### Work request:
Here are some records; copy every line that holds the word "MITAKMIVQNMKTEQDKQKVDAVLHDVWGVRQVEADLTTKEVLISYNENAASLHDFEQAIIDCGYQLAPQAE".
——————————
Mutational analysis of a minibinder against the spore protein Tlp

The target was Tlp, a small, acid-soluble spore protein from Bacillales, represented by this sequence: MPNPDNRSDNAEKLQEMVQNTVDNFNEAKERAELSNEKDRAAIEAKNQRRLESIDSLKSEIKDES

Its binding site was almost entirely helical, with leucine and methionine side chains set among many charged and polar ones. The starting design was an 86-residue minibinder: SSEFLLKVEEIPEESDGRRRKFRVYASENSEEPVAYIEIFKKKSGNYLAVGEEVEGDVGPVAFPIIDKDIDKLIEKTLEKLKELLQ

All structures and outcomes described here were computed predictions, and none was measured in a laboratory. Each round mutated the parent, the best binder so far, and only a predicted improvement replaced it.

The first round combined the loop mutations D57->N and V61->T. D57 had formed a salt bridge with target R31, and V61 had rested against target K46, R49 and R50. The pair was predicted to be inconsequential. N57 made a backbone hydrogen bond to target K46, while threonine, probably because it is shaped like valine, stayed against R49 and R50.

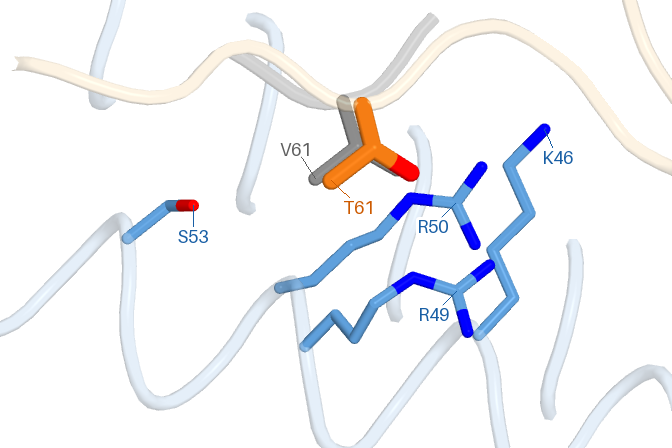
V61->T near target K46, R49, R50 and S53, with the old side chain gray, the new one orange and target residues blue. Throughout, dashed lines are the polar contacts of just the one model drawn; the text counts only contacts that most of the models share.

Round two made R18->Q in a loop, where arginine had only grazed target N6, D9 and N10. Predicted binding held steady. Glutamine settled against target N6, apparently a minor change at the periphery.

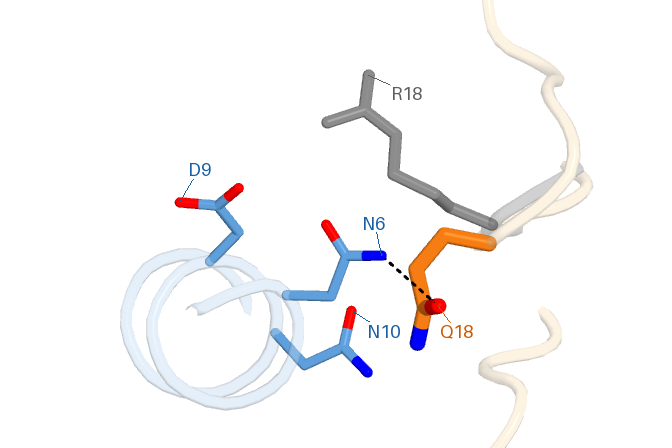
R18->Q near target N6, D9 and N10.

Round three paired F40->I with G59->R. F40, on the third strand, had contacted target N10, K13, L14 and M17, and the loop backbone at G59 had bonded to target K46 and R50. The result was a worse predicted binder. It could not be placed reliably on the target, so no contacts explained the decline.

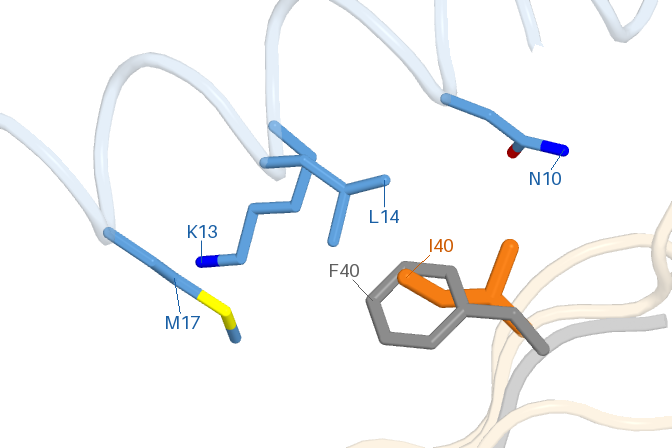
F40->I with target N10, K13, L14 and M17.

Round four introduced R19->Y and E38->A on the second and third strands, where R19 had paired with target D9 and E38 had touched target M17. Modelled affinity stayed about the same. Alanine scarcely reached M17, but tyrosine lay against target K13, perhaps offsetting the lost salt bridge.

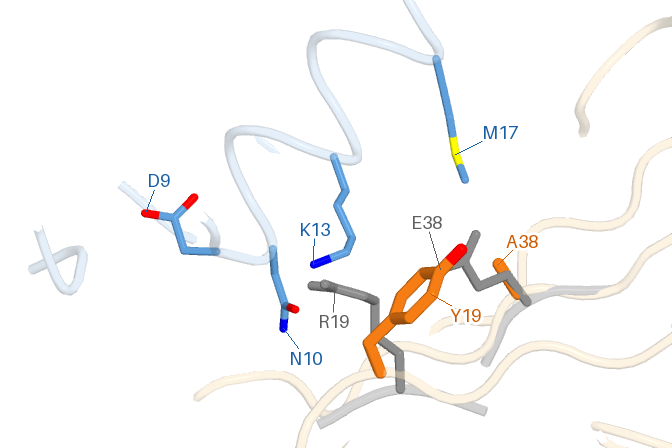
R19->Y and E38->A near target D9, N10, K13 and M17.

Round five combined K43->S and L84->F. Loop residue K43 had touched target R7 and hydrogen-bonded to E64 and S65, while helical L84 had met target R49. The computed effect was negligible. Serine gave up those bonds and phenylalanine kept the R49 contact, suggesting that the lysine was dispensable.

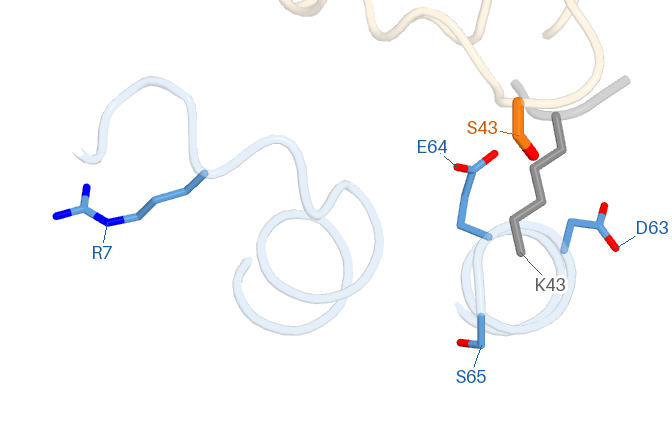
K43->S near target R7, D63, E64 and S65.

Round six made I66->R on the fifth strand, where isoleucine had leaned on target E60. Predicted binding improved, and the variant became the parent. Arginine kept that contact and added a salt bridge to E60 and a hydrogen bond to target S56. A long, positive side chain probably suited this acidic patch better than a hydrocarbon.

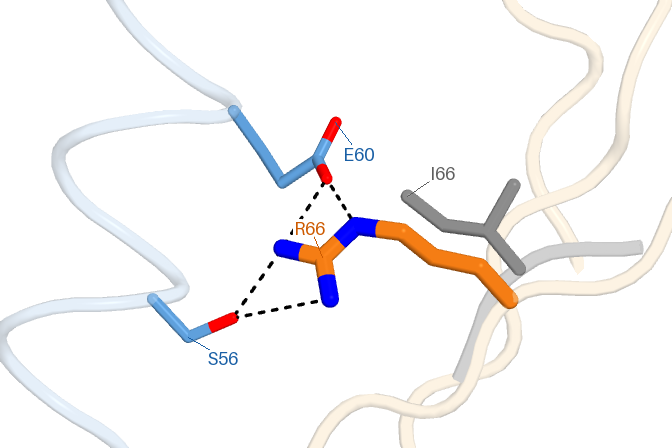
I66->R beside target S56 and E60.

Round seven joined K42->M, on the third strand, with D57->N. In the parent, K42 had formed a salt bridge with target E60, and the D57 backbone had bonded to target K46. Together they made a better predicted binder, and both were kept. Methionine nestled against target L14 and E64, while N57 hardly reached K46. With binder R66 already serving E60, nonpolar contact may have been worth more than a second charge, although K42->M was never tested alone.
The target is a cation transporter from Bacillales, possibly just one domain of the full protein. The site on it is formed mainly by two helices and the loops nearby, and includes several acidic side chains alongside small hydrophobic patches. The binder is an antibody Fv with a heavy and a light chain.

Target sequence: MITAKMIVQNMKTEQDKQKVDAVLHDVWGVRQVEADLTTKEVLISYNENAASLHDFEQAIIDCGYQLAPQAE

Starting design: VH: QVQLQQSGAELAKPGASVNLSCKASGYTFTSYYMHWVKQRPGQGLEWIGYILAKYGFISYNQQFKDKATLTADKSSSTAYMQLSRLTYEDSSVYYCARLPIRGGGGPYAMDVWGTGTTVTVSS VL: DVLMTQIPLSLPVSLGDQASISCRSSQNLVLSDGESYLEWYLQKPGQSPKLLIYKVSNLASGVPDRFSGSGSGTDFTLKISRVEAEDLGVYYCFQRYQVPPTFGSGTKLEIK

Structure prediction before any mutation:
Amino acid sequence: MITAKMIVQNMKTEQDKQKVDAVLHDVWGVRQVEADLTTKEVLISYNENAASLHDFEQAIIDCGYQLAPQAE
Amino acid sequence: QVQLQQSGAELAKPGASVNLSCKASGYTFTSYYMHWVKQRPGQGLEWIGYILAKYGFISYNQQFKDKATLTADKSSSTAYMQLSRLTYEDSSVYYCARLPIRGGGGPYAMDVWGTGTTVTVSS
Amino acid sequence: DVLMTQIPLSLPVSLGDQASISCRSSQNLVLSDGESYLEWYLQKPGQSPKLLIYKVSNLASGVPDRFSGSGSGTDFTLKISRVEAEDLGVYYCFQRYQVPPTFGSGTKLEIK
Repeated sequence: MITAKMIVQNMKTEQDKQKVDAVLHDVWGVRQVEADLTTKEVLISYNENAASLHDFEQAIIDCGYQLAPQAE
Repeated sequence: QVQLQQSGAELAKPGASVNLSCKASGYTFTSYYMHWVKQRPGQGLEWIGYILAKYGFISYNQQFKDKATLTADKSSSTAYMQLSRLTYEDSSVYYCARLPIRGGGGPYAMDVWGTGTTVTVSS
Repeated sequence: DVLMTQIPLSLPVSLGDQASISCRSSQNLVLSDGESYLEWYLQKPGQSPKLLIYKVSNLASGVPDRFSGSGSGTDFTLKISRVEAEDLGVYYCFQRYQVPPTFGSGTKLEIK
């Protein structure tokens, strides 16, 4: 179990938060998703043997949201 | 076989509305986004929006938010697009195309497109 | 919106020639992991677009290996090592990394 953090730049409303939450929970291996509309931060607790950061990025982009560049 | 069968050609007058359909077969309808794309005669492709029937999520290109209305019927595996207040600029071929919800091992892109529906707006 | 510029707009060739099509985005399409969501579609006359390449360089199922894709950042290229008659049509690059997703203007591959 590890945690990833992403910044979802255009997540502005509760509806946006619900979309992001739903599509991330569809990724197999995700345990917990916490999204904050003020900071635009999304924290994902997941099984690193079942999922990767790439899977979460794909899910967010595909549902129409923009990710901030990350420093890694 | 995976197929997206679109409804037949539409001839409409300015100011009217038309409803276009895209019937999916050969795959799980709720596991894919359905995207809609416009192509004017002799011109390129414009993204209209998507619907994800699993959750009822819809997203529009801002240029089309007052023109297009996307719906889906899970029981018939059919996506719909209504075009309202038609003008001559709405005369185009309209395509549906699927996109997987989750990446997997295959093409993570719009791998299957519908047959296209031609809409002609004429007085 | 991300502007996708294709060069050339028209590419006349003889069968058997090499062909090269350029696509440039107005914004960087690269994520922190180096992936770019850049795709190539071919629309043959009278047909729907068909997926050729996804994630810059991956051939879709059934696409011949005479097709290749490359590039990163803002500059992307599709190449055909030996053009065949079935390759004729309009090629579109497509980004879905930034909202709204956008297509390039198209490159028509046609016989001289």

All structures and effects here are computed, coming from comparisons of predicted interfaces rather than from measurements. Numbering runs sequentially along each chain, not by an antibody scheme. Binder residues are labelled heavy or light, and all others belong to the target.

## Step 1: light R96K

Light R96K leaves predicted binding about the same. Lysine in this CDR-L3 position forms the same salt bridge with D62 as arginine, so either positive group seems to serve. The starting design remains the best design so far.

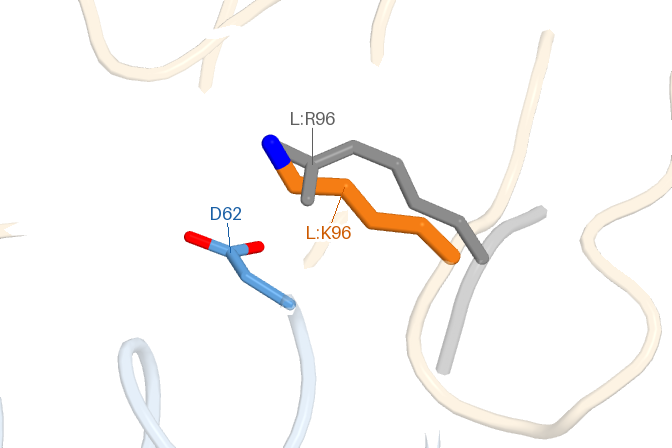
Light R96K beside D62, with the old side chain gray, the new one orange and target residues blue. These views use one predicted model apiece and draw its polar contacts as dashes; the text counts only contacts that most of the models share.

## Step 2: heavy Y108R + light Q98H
——————————
### Written response:
Target sequence: MITAKMIVQNMKTEQDKQKVDAVLHDVWGVRQVEADLTTKEVLISYNENAASLHDFEQAIIDCGYQLAPQAE
Amino acid sequence: MITAKMIVQNMKTEQDKQKVDAVLHDVWGVRQVEADLTTKEVLISYNENAASLHDFEQAIIDCGYQLAPQAE
Repeated sequence: MITAKMIVQNMKTEQDKQKVDAVLHDVWGVRQVEADLTTKEVLISYNENAASLHDFEQAIIDCGYQLAPQAE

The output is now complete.